I wondering in this case, 100m is not even a full core, if my app is a multithread app, will my app's threads run in parallel? Or all the threads will run in the part of core (100 milli core) only?
Can anyone further explain the mechanism behind?
The closest answer I found so far is this one:
For a single-threaded program, a cpu usage of 0.1 means that if you
could freeze the machine at a random moment in time, and look at what
each core is doing, there is a 1 in 10 chance that your single thread
is running at that instant. The number of cores on the machine does
not affect the meaning of 0.1. For a container with multiple threads,
the container's usage is the sum of its thread's usage (per previous
definition.) There is no guarantee about which core you run on, and
you might run on a different core at different points in your
container's lifetime. A cpu limit of 0.1 means that your usage is not
allowed to exceed 0.1 for a significant period of time. A cpu request
of 0.1 means that the system will try to ensure that you are able to
have a cpu usage of at least 0.1, if your thread is not blocking
often.
I think above sound quite logical. Based on my question, 100m core of CPUs power will spread across all the CPU cores, which mean multithreading should work in Kubernetes.
Update:
In addition, this answer explain quite well that, although it might be running a thread in single core (or less than one core power as per question), due to operating system's scheduling capability, it will still try to run the instruction unit in parallel, but not exceed the clocking power (100m as per question) as specified.
Take a look to this documentation related to resources in Kubernetes:
You can use resources as described in the article:
To specify a CPU request for a Container, include the
resources:requests field in the Container resource manifest.
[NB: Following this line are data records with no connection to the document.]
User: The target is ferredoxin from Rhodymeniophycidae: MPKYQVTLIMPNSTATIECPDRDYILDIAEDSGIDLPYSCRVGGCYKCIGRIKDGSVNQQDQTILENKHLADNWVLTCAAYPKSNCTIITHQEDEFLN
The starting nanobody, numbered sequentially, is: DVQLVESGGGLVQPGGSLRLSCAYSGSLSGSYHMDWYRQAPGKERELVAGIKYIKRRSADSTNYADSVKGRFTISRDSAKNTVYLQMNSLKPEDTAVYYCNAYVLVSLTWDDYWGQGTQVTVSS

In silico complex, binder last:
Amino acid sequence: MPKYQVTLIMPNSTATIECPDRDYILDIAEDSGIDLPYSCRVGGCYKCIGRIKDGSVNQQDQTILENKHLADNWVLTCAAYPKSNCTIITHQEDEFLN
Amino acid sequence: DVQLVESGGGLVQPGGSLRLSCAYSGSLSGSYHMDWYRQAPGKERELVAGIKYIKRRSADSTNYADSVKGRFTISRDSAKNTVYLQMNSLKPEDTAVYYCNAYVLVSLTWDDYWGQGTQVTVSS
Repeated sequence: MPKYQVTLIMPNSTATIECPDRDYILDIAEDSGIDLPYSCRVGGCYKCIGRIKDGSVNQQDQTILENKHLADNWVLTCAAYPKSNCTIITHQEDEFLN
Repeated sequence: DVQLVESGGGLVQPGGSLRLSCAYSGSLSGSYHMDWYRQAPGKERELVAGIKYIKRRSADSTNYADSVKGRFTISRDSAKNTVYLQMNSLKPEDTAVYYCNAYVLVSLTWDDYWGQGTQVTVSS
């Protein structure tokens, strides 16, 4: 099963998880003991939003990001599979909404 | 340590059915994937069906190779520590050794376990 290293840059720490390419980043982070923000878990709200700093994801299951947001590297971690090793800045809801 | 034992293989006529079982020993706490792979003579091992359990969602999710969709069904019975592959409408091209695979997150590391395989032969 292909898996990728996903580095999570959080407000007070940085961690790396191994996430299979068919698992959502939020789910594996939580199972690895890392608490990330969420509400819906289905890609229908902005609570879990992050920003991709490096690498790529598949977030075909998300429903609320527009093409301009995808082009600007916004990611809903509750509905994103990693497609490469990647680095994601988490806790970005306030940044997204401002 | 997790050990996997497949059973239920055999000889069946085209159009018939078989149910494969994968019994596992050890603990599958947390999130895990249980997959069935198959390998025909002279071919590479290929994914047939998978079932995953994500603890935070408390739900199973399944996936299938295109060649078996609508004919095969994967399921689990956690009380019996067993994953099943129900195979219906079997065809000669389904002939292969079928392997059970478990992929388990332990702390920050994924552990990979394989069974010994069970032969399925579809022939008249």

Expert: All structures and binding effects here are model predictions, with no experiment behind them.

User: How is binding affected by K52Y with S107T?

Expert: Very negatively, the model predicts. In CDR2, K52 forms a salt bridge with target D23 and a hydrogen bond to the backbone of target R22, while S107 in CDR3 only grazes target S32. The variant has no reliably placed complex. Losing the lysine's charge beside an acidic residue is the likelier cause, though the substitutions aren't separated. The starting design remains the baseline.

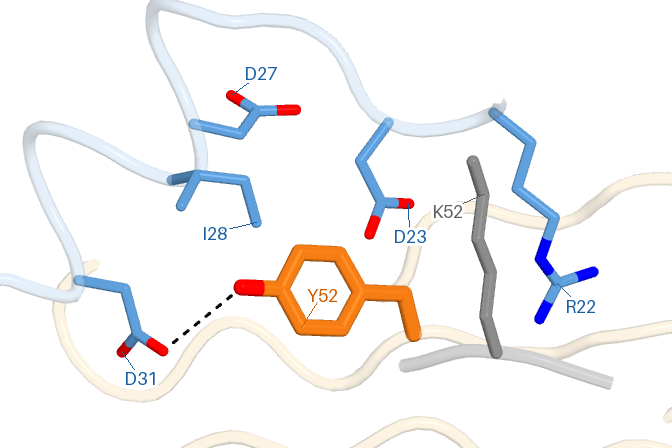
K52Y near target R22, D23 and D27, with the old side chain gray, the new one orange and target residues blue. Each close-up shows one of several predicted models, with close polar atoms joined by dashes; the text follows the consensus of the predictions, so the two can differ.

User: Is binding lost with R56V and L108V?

To
specify a CPU limit, include resources:limits.
In this exercise, you create a Pod that has one Container. The
Container has a request of 0.5 CPU and a limit of 1 CPU. Here is the
configuration file for the Pod:
apiVersion: v1
kind: Pod
metadata:
name: cpu-demo
namespace: cpu-example
spec:
containers:
- name: cpu-demo-ctr
image: vish/stress
resources:
limits:
cpu: "1"
requests:
cpu: "0.5"
args:
- -cpus
- "2"
Additional to your question:
Yes it is not gonna run in parallels (multi core threads). But you can show few core for your application in pod and then use multi threads to execute it.
The args section of the configuration file provides arguments for
the Container when it starts. The -cpus "2" argument tells the
Container to attempt to use 2 CPUs.
I had a close look at the GitHub Issue Thread in question. There is a bit of back and forth in the thread, but I think I made sense of it and would like to share a couple of things that seem to be missing from the answers so far:
100m is not the same as a 1/10 of core power. It is an absolute quantity of CPU time and will remain the same regardless of the number of cores in the node.
While CPU time might well given on multiple cores of the node, true parallelism still depends on having a CPU limit that is well over the CPU required by a single thread. Otherwise, your multi-threaded application will run concurrently (i.e. threads take turns on the same CPU core) rather than in parallel (i.e. threads running on separate cores).